**Input for this task:**
· · ·

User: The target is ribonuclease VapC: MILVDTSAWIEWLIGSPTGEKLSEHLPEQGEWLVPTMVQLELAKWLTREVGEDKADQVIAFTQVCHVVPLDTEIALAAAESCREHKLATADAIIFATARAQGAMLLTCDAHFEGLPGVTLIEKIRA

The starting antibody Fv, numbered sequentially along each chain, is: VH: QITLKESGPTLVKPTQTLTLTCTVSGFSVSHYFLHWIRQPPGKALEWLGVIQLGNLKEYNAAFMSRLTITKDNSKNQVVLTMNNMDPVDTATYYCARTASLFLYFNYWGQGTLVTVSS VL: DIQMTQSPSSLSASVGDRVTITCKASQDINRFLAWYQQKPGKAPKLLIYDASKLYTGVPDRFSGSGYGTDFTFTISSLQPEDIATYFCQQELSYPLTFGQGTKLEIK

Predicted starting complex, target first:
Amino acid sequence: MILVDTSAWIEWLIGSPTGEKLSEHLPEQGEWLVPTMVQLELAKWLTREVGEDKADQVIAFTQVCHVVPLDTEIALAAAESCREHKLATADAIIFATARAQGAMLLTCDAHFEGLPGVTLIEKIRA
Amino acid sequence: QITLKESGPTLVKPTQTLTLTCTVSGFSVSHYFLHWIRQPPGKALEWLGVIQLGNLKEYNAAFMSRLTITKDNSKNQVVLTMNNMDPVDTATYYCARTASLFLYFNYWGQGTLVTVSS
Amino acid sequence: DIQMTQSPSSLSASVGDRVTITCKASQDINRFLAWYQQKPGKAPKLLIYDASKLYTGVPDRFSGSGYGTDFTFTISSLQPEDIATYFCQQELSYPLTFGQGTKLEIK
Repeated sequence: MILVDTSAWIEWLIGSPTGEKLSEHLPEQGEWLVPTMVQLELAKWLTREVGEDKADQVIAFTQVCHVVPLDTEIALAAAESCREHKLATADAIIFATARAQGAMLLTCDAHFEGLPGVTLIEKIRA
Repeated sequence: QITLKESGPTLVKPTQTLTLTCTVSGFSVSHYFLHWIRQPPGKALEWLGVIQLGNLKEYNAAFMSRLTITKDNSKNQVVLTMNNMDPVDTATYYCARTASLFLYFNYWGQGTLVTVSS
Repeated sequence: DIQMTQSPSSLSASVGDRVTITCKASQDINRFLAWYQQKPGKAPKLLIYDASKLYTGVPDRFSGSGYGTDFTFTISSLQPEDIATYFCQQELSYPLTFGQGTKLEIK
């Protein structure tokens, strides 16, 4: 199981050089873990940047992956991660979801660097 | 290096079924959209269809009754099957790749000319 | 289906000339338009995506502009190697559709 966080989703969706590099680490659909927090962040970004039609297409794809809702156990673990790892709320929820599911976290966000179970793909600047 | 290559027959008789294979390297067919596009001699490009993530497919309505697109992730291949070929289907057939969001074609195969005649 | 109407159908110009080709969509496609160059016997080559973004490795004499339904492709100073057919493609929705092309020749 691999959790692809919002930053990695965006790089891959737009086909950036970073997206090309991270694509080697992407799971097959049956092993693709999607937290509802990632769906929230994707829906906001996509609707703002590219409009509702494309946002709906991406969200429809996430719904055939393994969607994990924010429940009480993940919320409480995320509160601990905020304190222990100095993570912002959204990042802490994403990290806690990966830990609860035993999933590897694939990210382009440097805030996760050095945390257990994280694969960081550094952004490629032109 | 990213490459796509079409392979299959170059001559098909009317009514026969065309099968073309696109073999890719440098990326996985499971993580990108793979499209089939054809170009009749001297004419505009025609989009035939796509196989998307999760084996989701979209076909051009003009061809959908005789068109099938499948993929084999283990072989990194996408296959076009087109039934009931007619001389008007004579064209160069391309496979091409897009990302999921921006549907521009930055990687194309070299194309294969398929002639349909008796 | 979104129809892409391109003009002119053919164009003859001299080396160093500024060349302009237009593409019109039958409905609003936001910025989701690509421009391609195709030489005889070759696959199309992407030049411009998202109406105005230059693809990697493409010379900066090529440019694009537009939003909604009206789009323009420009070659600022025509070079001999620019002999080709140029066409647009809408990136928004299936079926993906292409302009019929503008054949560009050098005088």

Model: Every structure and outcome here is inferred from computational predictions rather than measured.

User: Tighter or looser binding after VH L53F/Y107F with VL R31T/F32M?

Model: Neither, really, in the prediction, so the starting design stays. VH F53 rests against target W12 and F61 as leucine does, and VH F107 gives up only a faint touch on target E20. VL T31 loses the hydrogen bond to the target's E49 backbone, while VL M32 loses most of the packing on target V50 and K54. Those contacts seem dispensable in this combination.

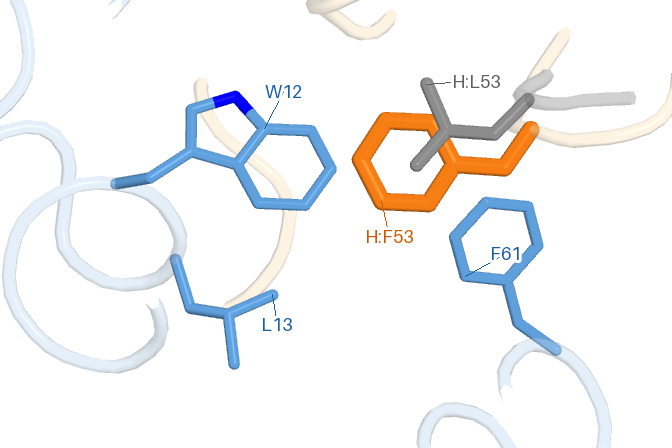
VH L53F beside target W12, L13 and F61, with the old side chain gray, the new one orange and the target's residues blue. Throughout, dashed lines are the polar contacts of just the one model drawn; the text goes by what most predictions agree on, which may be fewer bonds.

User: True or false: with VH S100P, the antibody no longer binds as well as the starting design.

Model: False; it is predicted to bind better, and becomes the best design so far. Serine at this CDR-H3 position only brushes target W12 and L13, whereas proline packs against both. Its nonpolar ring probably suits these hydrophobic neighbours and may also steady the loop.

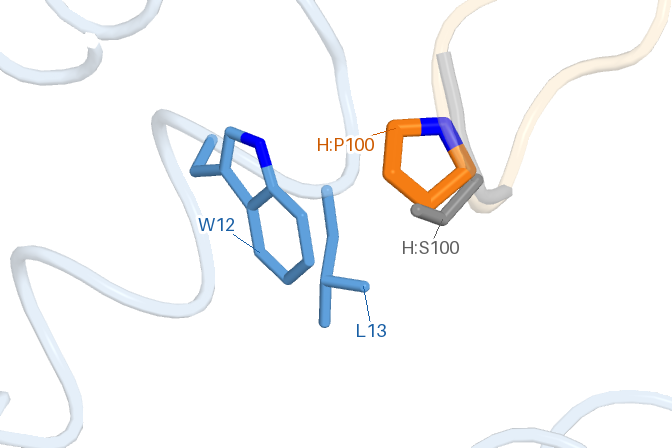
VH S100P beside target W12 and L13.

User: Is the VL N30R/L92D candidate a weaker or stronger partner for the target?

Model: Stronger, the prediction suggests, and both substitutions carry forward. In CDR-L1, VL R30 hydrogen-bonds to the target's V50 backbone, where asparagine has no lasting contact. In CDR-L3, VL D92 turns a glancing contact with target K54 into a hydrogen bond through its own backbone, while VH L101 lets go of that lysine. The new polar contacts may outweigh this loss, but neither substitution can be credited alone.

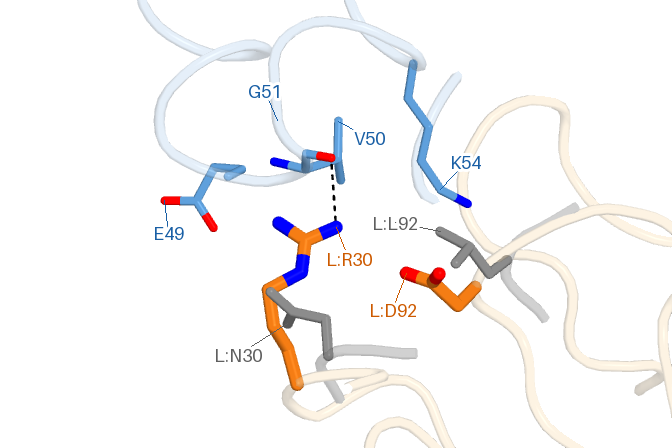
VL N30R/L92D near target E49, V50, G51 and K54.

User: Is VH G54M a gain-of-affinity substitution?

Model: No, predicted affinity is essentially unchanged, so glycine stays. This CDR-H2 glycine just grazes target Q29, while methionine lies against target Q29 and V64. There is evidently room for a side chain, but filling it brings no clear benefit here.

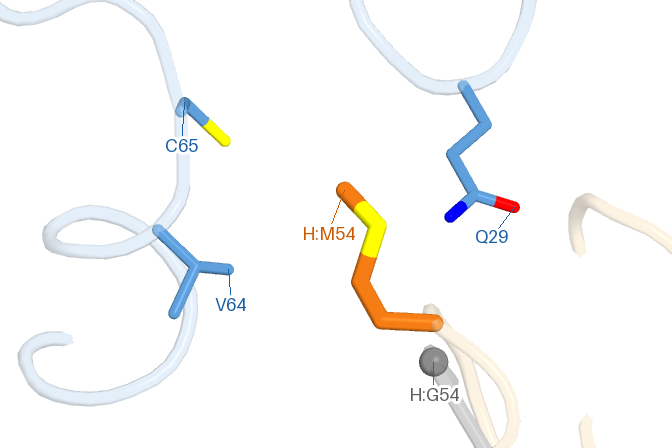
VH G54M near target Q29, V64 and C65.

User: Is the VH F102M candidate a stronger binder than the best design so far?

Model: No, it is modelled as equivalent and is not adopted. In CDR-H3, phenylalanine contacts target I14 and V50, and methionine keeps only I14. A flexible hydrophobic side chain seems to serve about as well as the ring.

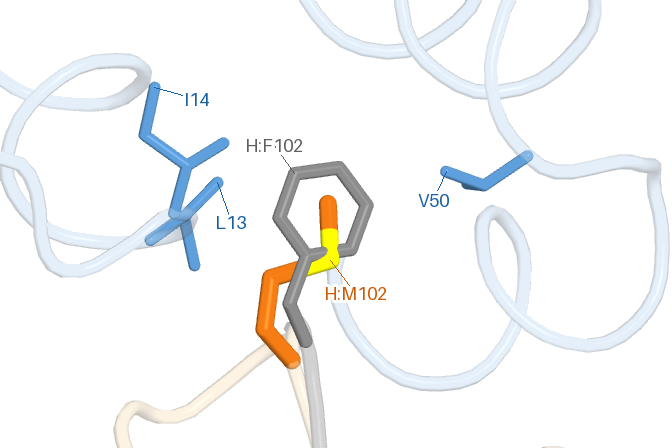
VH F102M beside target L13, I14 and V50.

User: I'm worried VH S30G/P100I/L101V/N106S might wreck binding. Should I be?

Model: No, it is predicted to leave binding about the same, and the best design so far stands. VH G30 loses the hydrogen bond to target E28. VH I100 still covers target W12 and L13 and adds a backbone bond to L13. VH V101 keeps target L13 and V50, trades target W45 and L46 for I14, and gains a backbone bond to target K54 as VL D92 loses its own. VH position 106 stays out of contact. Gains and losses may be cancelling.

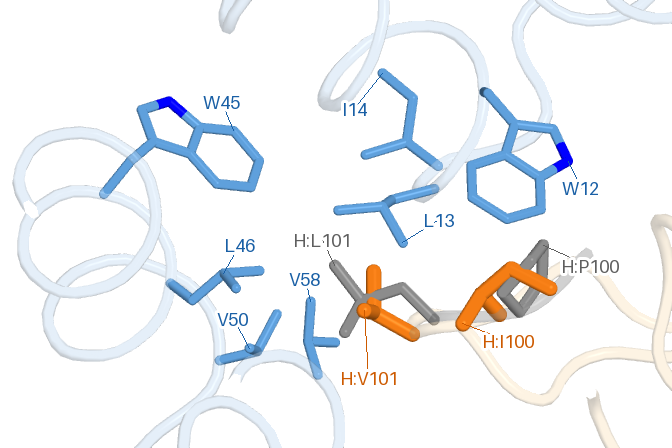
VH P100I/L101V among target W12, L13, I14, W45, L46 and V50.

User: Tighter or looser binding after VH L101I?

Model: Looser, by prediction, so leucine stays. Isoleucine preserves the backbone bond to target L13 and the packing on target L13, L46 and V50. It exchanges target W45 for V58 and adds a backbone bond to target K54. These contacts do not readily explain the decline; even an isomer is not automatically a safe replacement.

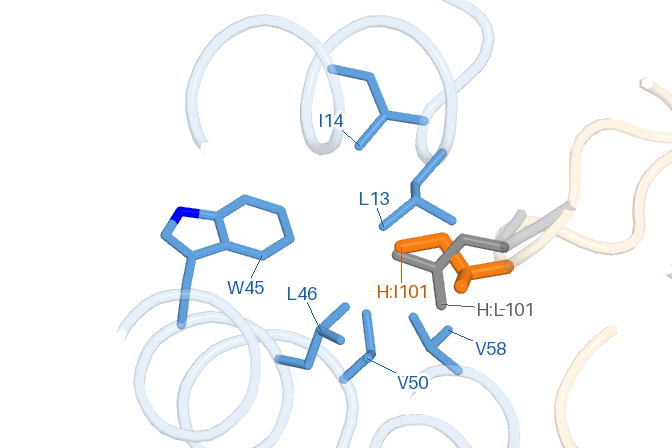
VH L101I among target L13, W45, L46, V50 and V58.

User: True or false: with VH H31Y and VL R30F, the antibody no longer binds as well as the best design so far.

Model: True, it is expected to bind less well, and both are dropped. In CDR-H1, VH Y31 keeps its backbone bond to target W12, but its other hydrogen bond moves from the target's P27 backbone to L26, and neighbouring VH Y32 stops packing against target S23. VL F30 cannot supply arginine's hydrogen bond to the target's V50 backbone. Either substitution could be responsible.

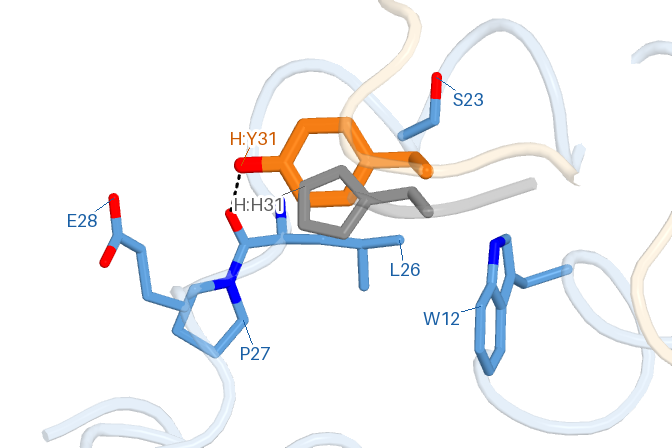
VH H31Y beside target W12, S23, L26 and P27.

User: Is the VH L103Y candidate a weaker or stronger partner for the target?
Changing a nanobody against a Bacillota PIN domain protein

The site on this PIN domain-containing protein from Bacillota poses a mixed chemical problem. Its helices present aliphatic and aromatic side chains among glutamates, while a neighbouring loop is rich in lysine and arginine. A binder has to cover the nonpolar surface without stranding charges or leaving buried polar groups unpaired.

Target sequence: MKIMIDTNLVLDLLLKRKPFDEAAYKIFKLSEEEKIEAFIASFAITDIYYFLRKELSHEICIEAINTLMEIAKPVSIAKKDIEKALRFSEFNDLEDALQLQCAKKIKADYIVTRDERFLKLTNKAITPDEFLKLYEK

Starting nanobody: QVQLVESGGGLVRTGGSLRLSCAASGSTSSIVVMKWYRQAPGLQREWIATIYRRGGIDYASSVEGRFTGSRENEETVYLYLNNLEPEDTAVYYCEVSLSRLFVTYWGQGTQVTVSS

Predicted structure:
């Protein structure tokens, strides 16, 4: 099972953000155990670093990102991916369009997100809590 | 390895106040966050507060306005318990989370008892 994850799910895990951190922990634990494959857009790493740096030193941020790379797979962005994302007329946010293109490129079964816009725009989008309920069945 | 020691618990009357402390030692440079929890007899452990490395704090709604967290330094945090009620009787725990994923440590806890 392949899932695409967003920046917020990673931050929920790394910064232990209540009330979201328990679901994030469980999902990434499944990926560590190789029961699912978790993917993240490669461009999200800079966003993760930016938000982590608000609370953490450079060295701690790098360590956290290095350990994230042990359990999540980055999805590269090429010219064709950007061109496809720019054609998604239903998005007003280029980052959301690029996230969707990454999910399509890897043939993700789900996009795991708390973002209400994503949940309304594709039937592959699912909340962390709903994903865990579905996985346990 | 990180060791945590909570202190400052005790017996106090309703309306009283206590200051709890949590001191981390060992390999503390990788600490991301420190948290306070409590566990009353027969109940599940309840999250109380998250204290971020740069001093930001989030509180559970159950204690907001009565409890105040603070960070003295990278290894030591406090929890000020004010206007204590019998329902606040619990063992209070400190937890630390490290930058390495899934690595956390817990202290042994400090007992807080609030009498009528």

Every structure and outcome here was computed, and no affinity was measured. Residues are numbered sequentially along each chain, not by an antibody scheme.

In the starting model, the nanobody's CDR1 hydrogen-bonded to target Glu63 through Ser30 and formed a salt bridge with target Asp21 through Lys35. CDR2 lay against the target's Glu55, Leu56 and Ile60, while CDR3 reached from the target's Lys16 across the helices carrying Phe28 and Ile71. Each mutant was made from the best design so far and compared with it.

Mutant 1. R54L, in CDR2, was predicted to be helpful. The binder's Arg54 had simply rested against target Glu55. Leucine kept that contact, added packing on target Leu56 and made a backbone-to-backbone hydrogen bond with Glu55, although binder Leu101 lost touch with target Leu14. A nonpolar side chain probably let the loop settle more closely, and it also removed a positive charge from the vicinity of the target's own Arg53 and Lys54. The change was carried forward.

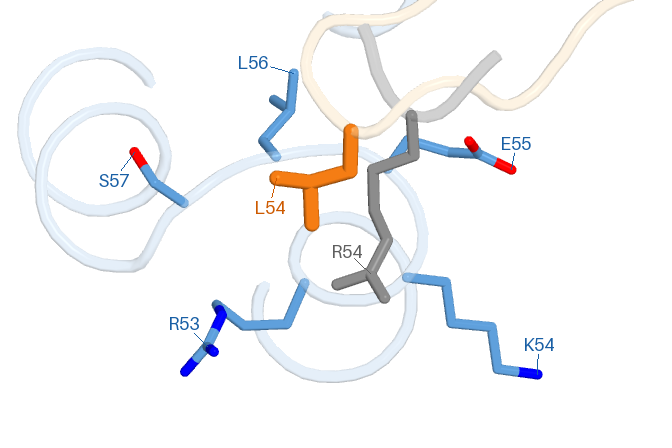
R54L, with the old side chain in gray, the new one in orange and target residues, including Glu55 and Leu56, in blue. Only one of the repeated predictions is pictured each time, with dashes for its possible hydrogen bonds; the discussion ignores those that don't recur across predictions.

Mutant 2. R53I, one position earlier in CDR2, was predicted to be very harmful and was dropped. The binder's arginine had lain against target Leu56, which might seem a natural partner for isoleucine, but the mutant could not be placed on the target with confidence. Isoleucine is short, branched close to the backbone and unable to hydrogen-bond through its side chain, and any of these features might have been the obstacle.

· · ·

**Work required:** Although the records above contain pictures, the copy must not; set down exactly the lines from the one with "User: Is VH" up to and including the one with "User: Tighter or looser binding after VH L101I?".

**Solution to this task:**
User: Is VH G54M a gain-of-affinity substitution?

Model: No, predicted affinity is essentially unchanged, so glycine stays. This CDR-H2 glycine just grazes target Q29, while methionine lies against target Q29 and V64. There is evidently room for a side chain, but filling it brings no clear benefit here.

VH G54M near target Q29, V64 and C65.

User: Is the VH F102M candidate a stronger binder than the best design so far?

Model: No, it is modelled as equivalent and is not adopted. In CDR-H3, phenylalanine contacts target I14 and V50, and methionine keeps only I14. A flexible hydrophobic side chain seems to serve about as well as the ring.

VH F102M beside target L13, I14 and V50.

User: I'm worried VH S30G/P100I/L101V/N106S might wreck binding. Should I be?

Model: No, it is predicted to leave binding about the same, and the best design so far stands. VH G30 loses the hydrogen bond to target E28. VH I100 still covers target W12 and L13 and adds a backbone bond to L13. VH V101 keeps target L13 and V50, trades target W45 and L46 for I14, and gains a backbone bond to target K54 as VL D92 loses its own. VH position 106 stays out of contact. Gains and losses may be cancelling.

VH P100I/L101V among target W12, L13, I14, W45, L46 and V50.

User: Tighter or looser binding after VH L101I?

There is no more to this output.